Saved entries:
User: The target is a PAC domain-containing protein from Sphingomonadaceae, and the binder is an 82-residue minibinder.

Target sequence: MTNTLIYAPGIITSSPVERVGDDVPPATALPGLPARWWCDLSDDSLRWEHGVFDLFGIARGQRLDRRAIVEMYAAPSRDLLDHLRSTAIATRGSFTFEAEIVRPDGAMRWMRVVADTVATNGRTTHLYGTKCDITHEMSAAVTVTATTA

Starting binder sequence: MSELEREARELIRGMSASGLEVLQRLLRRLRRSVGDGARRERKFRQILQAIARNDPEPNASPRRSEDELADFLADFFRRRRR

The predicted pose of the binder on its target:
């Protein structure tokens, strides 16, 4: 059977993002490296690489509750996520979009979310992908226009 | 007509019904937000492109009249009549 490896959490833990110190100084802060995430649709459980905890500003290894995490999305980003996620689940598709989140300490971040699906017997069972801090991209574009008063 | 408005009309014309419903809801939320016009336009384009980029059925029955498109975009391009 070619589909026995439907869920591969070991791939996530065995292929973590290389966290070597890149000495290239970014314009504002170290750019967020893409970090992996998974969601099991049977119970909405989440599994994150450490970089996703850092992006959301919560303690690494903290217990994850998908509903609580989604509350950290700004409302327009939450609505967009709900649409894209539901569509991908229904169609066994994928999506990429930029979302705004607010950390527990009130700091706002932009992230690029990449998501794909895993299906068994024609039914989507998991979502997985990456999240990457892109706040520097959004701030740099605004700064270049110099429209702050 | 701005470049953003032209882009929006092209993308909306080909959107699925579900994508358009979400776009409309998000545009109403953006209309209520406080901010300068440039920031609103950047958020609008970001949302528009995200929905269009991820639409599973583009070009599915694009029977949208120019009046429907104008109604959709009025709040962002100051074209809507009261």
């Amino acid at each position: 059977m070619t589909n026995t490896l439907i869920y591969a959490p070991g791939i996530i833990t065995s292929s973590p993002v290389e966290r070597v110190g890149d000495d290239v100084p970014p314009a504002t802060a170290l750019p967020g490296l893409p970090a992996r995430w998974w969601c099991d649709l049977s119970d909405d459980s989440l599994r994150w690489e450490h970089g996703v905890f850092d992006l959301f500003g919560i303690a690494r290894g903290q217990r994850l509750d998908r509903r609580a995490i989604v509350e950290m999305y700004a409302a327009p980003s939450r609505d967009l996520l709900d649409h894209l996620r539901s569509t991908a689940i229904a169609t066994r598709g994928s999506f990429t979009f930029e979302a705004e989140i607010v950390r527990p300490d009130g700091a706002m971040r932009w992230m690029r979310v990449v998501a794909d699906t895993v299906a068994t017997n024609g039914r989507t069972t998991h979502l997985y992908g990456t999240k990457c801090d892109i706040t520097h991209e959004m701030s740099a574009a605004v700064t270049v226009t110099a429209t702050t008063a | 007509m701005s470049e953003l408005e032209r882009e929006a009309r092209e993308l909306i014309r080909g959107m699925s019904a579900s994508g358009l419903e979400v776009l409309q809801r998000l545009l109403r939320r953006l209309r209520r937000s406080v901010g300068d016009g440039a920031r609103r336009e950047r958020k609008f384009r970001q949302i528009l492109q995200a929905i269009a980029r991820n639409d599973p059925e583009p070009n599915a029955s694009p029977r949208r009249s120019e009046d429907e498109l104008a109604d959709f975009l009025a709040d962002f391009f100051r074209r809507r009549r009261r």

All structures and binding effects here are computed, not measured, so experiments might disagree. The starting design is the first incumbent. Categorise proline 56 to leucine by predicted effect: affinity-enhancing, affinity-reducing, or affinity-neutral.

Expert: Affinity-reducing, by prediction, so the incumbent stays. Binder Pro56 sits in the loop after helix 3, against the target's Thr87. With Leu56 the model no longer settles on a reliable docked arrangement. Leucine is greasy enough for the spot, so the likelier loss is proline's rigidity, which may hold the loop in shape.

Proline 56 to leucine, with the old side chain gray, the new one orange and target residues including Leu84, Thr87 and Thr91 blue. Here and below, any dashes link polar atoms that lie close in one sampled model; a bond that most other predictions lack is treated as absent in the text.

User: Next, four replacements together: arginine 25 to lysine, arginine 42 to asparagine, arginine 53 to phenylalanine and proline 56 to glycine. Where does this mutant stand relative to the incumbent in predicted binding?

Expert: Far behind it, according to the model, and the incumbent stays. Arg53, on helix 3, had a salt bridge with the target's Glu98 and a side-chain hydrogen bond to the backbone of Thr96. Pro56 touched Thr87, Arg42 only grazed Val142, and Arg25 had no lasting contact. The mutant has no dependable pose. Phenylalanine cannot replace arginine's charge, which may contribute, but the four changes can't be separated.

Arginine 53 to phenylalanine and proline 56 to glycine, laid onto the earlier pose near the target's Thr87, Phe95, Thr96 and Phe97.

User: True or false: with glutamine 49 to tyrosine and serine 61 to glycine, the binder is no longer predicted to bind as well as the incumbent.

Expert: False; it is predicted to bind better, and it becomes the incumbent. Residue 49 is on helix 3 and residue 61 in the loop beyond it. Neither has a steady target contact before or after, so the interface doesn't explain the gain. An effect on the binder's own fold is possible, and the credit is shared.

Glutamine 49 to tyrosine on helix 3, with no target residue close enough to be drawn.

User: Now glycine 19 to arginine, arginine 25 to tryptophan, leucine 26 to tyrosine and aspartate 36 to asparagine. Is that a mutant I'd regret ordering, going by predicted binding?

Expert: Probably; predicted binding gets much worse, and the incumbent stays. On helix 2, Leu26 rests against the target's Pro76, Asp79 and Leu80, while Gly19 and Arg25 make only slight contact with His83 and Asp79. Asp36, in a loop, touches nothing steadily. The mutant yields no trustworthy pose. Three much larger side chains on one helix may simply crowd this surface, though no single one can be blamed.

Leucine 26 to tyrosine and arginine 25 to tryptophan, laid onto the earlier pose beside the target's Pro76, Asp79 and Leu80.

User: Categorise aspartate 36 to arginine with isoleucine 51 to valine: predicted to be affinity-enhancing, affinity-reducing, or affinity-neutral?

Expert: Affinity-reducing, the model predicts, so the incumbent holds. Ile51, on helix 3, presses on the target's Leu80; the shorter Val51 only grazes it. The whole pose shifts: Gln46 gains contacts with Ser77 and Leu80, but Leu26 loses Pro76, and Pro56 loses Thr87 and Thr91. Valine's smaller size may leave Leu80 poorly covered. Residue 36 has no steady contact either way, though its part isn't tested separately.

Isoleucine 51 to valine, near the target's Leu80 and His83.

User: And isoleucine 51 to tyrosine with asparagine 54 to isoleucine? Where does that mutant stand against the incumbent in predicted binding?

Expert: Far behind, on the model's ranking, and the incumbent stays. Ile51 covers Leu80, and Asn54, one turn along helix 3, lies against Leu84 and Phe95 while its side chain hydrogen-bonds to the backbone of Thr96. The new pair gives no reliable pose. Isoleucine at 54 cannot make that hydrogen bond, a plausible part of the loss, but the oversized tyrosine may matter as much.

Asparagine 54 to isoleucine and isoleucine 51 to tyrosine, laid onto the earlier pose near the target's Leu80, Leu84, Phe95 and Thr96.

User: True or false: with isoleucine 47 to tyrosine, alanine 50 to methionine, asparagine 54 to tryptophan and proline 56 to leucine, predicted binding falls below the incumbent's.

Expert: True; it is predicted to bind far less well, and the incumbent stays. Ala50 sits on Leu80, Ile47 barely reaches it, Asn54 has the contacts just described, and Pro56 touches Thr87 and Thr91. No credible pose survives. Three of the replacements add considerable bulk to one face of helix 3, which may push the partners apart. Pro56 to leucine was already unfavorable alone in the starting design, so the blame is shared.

=== WHAT IS EXPECTED ===
An exact copy of the lines above, from the one containing "Arginine 53 to phenylalanine and proline 56 to glycine, laid" through the one containing "User: Categorise aspartate", is the whole of the answer.

=== TASK RESPONSE ===
Arginine 53 to phenylalanine and proline 56 to glycine, laid onto the earlier pose near the target's Thr87, Phe95, Thr96 and Phe97.

User: True or false: with glutamine 49 to tyrosine and serine 61 to glycine, the binder is no longer predicted to bind as well as the incumbent.

Expert: False; it is predicted to bind better, and it becomes the incumbent. Residue 49 is on helix 3 and residue 61 in the loop beyond it. Neither has a steady target contact before or after, so the interface doesn't explain the gain. An effect on the binder's own fold is possible, and the credit is shared.

Glutamine 49 to tyrosine on helix 3, with no target residue close enough to be drawn.

User: Now glycine 19 to arginine, arginine 25 to tryptophan, leucine 26 to tyrosine and aspartate 36 to asparagine. Is that a mutant I'd regret ordering, going by predicted binding?

Expert: Probably; predicted binding gets much worse, and the incumbent stays. On helix 2, Leu26 rests against the target's Pro76, Asp79 and Leu80, while Gly19 and Arg25 make only slight contact with His83 and Asp79. Asp36, in a loop, touches nothing steadily. The mutant yields no trustworthy pose. Three much larger side chains on one helix may simply crowd this surface, though no single one can be blamed.

Leucine 26 to tyrosine and arginine 25 to tryptophan, laid onto the earlier pose beside the target's Pro76, Asp79 and Leu80.

User: Categorise aspartate 36 to arginine with isoleucine 51 to valine: predicted to be affinity-enhancing, affinity-reducing, or affinity-neutral?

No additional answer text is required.